Interestingly, N. Hawthorne wrote a novel with a character of Keziah called Septimius Felton;
Or, The Elixir Of Life. It was not published until 1883 by Una Hawthorne (his daughter) and Robert Browning.
"The existence of this story, posthumously published, was not known to anyone but Hawthorne himself, until some time after his death, when the manuscript was found among his papers. " She writes.
Also, an interesting element, "The house upon which the story was ... written ... made some additions to the old wooden structure, and caused to be built a low tower,which rose above the irregular roofs of the older and newer portions, thus supplying him with a study lifted out of reach of noise or interruption, and in a slight degree recalling the tower in which he had taken so much pleasure at the Villa Montauto. The study was extremely simple in its appointments, being finished chiefly in stained wood, with a vaulted plaster ceiling, and containing, besides a few pictures and some plain furniture, a writing-table, and a shelf at which Hawthorne sometimes wrote standing. A story has gone abroad and is widely believed, that, on mounting the steep stairs leading to this study, he passed through a trap-door and afterwards placed upon it the chair in which he sat, so that intrusion or interruption became physically impossible. It is wholly unfounded. There never was any trap-door."
Keziah is an Aunt who constantly doles out wisdom and arcane drinks to Septimus. In the end, "Septimius," said Sibyl, who looked strangely beautiful, as if the drink, giving her immortal life, had likewise the potency to give immortal beauty answering to it, "listen to me. You have not learned all the secrets that lay in those old legends, about which we have talked so much. There were two recipes, discovered or learned by the art of the studious old Gaspar Felton. One was said to be that secret of immortal life which so many old sages sought for, and which some were said to have found; though, if that were the case, it is strange some of them have not lived till our day. Its essence lay in a certain rare flower, which mingled properly with other ingredients of great potency in themselves, though still lacking thecrowning virtue till the flower was supplied, produced the drink of immortality."
Keziah is also a stand-in for Tituba, the victim of the Salem Village witch trials.

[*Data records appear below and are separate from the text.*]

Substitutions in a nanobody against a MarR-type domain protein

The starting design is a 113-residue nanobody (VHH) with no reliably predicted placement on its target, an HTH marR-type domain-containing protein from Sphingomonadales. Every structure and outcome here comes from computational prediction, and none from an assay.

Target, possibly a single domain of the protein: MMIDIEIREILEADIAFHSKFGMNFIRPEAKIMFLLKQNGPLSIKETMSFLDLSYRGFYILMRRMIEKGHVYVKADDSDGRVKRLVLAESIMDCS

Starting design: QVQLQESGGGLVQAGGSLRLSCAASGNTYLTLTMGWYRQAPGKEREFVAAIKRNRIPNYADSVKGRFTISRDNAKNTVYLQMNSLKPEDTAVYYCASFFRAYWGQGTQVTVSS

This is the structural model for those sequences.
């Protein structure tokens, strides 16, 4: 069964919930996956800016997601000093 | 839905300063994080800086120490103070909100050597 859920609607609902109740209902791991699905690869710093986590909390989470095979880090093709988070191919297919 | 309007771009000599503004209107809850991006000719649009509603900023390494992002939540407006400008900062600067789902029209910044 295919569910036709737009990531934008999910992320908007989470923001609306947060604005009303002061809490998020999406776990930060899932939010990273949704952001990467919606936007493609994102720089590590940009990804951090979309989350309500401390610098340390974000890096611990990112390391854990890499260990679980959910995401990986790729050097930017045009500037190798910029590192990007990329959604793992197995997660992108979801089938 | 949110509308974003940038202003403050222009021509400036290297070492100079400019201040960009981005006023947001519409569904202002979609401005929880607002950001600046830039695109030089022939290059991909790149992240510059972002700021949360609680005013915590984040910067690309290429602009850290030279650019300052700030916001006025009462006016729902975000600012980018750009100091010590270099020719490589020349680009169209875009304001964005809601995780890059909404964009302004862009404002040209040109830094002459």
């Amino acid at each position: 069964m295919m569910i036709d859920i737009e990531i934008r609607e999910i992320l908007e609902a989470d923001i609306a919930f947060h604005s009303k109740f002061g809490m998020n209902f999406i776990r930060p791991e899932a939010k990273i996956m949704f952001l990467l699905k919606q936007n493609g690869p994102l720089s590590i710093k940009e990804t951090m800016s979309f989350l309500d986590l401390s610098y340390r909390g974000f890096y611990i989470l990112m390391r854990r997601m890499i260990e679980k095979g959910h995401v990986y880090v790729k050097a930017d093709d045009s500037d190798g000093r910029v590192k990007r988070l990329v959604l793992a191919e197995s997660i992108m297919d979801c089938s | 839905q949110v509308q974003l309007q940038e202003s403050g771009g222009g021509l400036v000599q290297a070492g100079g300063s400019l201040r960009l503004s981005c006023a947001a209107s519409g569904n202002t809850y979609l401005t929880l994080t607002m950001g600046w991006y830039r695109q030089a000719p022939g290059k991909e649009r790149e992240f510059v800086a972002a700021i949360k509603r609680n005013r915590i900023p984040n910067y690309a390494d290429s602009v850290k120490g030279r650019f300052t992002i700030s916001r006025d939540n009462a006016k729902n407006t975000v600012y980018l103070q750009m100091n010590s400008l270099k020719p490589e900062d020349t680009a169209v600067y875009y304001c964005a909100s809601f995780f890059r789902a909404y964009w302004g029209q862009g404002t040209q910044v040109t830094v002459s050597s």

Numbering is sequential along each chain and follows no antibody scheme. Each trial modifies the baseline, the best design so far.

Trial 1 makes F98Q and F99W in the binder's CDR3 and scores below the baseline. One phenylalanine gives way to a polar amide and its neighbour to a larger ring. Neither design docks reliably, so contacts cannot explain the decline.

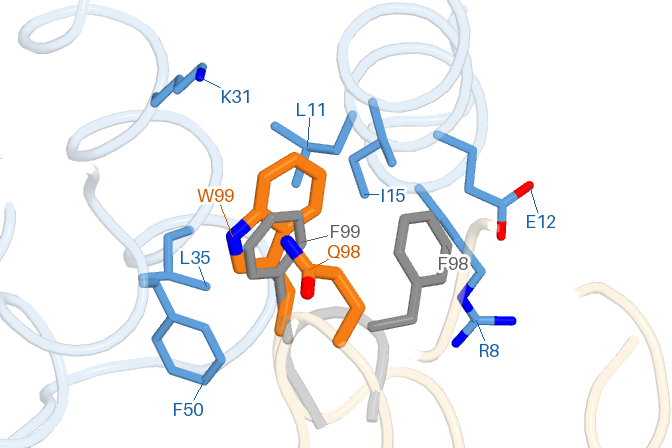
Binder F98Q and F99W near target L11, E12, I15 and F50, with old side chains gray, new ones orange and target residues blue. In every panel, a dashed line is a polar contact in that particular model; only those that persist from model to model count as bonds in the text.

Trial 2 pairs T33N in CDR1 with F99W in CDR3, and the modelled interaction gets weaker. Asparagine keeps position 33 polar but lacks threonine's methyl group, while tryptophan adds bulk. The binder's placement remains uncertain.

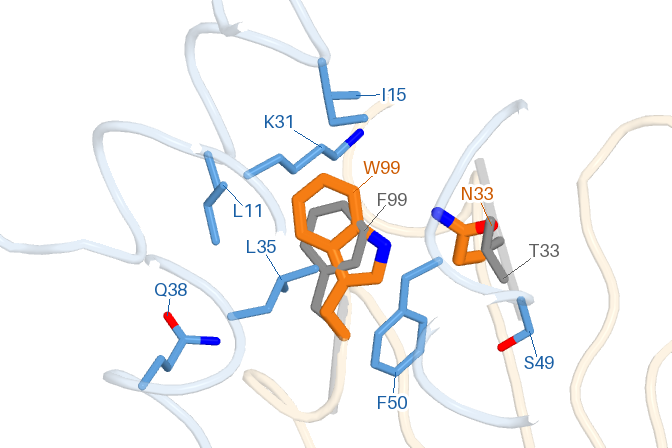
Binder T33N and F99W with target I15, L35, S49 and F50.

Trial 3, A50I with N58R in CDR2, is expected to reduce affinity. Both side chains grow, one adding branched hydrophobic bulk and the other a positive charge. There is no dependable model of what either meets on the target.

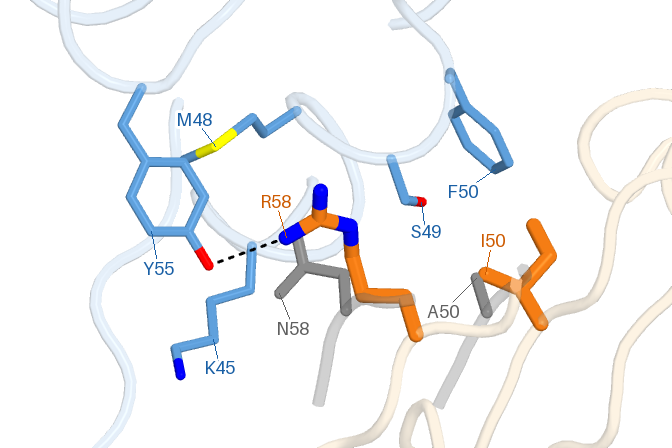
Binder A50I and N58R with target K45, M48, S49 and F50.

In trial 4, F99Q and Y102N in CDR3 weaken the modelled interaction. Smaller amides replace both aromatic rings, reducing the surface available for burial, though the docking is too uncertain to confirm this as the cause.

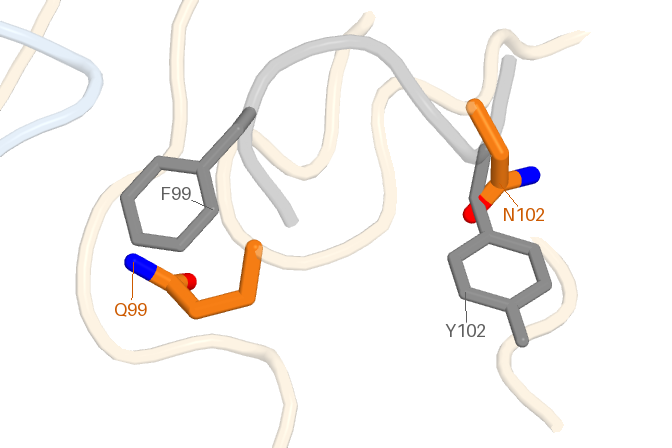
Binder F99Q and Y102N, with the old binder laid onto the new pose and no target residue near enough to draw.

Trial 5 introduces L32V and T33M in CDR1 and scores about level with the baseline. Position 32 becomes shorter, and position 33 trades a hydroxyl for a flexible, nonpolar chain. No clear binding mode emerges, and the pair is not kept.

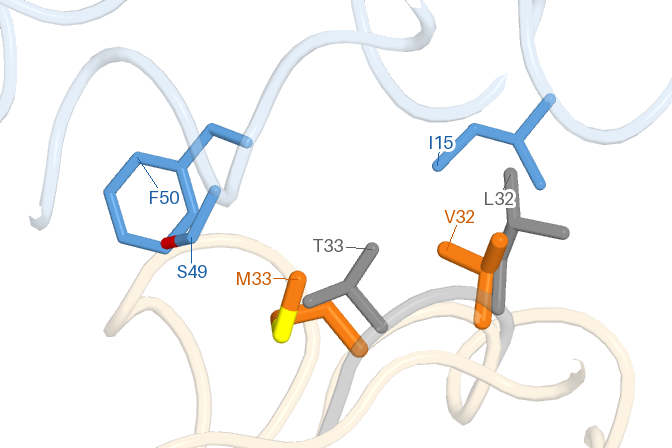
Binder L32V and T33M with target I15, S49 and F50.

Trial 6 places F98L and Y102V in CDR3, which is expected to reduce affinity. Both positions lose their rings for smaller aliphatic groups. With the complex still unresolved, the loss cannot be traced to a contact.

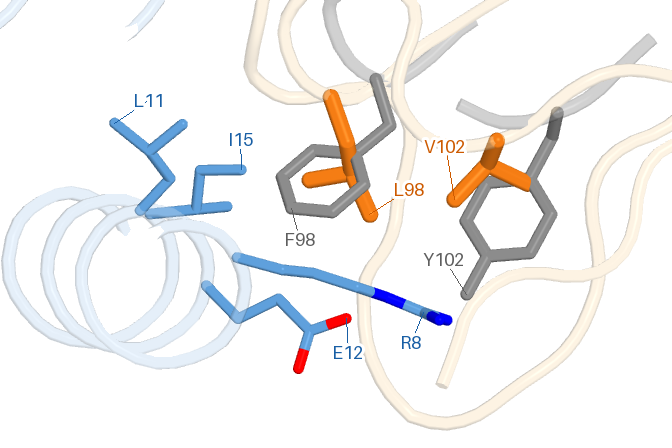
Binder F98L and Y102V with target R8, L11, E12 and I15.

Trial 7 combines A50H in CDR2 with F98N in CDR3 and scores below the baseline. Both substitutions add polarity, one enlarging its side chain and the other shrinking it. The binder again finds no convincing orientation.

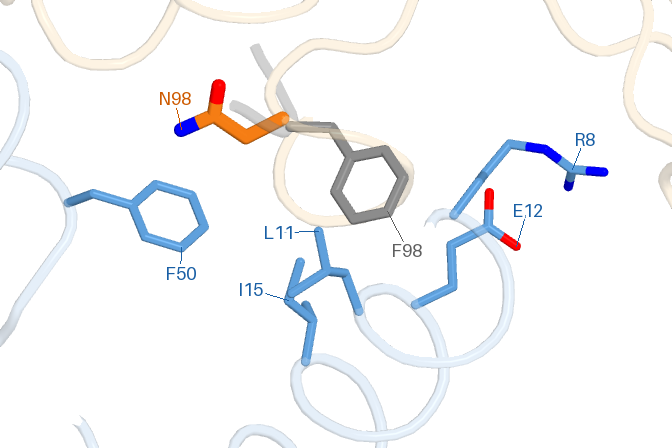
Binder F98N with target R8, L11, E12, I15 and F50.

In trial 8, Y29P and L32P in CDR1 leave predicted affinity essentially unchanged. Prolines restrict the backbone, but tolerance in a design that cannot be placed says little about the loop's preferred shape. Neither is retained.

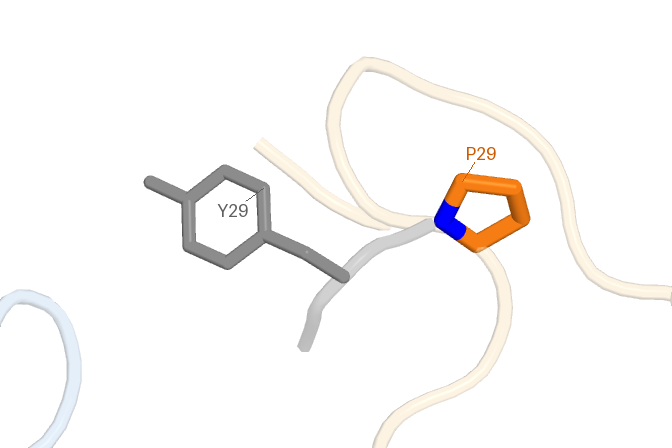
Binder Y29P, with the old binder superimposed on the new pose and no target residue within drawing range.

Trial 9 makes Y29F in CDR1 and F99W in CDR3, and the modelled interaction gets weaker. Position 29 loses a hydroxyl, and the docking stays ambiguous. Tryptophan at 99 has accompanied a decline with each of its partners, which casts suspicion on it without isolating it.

Tituba was not a Negro slave but from Arawak village in South America, where she was captured as a child, taken to Barbados as a captive, and sold into slavery. It was in Barbados that her life first became entangled with that of Reverend Samuel Parris. She was likely between the age of 12 and 17 when she came into the Parris household. Tituba may have served as his concubine. She maintained the Parris household on a day-to-day basis, so when Parris moved to Boston in 1680, Tituba and another Indian slave named John accompanied him. Tituba and John were married in 1689 about the time the Parris family moved to Salem. It is believed that Tituba had only one child, a daughter named Violet, who would remain in Parris's household until his death.

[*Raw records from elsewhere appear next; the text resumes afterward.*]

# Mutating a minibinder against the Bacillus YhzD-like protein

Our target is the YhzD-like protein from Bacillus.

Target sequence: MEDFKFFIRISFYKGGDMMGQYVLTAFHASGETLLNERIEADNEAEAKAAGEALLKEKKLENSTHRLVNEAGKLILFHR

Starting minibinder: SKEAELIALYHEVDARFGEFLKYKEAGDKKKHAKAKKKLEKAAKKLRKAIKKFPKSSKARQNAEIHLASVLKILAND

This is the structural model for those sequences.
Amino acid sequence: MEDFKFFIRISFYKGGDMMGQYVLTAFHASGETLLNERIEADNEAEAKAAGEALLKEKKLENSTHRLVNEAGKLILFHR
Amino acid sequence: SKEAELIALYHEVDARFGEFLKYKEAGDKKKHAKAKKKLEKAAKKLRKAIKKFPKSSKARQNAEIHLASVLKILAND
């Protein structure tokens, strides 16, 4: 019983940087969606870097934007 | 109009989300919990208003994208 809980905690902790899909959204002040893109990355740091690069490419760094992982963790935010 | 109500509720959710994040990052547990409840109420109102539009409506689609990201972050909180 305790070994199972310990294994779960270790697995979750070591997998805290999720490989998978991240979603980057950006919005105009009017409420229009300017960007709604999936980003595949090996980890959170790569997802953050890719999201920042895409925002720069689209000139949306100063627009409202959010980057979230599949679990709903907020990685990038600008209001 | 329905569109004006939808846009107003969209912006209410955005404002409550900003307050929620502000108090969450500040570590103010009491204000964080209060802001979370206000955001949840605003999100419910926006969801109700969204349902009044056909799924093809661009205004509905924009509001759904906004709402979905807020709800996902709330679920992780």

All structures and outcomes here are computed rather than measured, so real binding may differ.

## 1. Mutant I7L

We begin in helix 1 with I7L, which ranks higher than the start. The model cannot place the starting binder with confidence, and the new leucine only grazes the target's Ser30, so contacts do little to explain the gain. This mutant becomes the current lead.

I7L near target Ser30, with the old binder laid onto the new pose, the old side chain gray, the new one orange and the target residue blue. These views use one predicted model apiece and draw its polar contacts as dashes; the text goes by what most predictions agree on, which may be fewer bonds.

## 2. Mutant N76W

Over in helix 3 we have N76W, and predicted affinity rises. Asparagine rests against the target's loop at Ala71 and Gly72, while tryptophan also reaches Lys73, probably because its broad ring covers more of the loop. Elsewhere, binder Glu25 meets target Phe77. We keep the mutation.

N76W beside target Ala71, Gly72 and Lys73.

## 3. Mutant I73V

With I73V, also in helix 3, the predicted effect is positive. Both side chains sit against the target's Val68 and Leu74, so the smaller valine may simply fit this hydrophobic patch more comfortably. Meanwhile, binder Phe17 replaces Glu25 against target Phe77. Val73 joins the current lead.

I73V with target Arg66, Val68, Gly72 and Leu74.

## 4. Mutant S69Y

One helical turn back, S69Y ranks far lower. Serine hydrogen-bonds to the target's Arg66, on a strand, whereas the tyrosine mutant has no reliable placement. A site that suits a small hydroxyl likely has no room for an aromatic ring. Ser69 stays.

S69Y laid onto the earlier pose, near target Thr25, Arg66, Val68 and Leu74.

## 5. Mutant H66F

Tituba made herself a likely target for witchcraft accusations when Parris's daughter, Betty, began having strange fits and symptoms. Trying to help with her own homeopathy, Tituba prepared a "witchcake" (a mixture of rye and Betty's urine, cooked and fed to a dog, in the belief that the dog would then reveal the identity of Betty's afflictor). Parris was enraged when he found out about the cake, and shortly thereafter the afflicted girls named Tituba as a witch. Parris beat her until she confessed.